Galen fue a buscarla, esta vez andando, estaba cansado. Pero oyó que se levantaba viento entre los pinos, vio moverse unas nubes y oscurecerse el cielo de repente, y tuvo la sensación de estar al borde de algo. Más adelante un árbol tenía ramas bajas, secas, cubiertas de un musgo color verde lima. Brazos brillantes a la luz mortecina del cielo encapotado. Ramas que emanaban, luminosas. Parecían irreales.

Galen se detuvo con el hacha frente a aquel árbol e intentó conocer el tronco, intentó emplazarlo en un punto fijo y sentir su atracción, y cuando lanzó, pudo sentir las vueltas de campana hasta el momento en que el mango del hacha rebotó y fue a parar a unos helechos.

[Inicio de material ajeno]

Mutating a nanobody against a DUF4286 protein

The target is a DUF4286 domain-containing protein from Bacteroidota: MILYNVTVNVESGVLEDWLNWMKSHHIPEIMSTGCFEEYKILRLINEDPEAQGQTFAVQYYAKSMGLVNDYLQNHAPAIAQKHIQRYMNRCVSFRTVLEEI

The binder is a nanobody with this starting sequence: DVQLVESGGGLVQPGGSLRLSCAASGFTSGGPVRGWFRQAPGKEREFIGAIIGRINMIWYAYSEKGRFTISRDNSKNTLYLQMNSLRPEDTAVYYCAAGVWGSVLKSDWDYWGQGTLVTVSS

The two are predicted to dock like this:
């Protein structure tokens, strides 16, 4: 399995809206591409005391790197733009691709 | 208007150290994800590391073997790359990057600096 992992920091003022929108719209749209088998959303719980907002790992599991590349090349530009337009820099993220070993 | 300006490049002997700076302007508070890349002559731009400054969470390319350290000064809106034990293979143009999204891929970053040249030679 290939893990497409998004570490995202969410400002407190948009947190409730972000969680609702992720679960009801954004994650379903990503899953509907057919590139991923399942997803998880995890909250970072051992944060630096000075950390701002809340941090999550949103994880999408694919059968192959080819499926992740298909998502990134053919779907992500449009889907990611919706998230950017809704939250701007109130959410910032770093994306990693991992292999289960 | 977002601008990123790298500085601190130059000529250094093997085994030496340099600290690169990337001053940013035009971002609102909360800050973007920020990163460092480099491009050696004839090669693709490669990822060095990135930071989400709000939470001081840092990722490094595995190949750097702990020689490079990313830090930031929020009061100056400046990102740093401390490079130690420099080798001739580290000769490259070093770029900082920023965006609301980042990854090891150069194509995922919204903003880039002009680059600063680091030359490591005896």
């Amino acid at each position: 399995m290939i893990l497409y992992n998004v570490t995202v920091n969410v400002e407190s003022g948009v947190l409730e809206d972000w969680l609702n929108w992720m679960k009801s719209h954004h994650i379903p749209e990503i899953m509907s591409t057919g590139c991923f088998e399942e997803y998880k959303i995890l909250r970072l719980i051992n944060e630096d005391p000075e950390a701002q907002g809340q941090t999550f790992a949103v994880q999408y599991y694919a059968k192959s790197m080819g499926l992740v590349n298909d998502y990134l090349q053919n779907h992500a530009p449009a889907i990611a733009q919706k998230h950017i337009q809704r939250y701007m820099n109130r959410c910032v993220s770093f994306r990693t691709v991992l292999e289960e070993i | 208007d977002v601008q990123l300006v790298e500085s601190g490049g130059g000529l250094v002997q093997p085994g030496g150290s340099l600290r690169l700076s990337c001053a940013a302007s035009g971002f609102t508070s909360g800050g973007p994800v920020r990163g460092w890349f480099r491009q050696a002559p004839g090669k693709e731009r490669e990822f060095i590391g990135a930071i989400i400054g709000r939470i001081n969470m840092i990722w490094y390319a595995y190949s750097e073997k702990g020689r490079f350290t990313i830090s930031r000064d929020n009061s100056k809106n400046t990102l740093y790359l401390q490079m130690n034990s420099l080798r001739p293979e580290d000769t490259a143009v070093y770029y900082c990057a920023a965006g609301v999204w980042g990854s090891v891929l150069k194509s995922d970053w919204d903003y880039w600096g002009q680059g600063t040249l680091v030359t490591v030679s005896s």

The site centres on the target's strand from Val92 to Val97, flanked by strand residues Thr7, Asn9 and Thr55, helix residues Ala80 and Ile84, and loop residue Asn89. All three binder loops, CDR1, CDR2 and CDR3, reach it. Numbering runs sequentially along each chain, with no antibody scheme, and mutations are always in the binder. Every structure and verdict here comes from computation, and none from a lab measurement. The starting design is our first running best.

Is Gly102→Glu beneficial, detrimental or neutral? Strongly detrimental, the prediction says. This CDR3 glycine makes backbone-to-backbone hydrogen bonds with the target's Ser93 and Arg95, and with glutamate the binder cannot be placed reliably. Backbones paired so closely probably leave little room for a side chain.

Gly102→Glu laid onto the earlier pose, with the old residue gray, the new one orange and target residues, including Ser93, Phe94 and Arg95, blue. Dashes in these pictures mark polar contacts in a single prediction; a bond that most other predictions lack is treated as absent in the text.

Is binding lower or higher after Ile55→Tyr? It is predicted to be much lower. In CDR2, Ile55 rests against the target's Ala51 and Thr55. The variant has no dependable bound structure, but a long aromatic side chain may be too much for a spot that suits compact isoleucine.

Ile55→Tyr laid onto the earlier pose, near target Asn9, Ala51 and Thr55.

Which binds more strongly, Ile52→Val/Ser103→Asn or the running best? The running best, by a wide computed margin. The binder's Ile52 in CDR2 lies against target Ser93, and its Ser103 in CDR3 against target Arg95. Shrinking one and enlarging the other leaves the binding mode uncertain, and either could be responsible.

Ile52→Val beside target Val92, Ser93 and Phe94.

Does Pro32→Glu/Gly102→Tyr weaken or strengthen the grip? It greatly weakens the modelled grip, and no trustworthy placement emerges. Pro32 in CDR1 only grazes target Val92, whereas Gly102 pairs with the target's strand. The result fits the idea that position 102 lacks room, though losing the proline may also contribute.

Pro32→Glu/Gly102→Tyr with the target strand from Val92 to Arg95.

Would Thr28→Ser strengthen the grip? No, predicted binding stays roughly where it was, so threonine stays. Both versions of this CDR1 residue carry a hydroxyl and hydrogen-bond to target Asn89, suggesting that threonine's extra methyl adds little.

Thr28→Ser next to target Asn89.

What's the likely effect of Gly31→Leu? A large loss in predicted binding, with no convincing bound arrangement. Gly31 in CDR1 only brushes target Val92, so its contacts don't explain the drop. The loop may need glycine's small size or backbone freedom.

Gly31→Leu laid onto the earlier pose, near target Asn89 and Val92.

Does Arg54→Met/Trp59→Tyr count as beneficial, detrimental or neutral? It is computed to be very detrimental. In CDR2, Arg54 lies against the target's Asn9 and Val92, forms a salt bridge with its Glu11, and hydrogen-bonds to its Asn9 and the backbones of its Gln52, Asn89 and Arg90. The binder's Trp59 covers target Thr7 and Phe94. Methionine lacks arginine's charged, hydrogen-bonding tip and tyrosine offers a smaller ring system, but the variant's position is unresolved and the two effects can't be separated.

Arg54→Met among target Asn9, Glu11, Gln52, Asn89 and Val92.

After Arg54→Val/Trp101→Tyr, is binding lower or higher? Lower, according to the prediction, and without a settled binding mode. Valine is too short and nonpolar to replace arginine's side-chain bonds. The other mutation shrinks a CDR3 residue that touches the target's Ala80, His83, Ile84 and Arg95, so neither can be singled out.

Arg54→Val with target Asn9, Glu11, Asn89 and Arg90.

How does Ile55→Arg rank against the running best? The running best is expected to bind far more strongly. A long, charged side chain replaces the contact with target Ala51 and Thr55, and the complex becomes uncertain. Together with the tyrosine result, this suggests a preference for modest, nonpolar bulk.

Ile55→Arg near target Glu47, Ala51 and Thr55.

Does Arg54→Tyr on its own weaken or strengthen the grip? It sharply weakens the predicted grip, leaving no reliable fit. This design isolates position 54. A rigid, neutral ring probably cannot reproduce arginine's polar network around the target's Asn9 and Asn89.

Por poco, dijo. Me voy acercando.

Recuperó la herramienta, volvió a la posición anterior y se abrió mentalmente a un universo compuesto casi por entero de espacio vacío. Neutrones y protones, o lo que fueran, girando en torbellino, lo que nos mantenía de una pieza no eran sino conexiones eléctricas y magnéticas, razón de más para pensar que eso se pudiera hender, que pudiera salir a la luz. Lanzó con todas sus fuerzas y el hacha giró y giró en el vacío, aminorando su marcha, y la hoja tocó madera, se detuvo con brusquedad, el mango paralizado de repente, el remolino de aire cubriendo el mango, la costura en el tronco recién hendido, pero ya era mero recuerdo, había pasado de largo. Galen no era lo bastante rápido. Necesitaba ser capaz de parar en un momento así y viajar por su interior, flotar durante unos instantes, pero eso no ocurría nunca. El hacha suspendida del tronco, un poco más arriba los brazos color verde lima, todo ello un momento perfecto y todo ello acaecido ya, simple historia, como si nunca hubiera sucedido.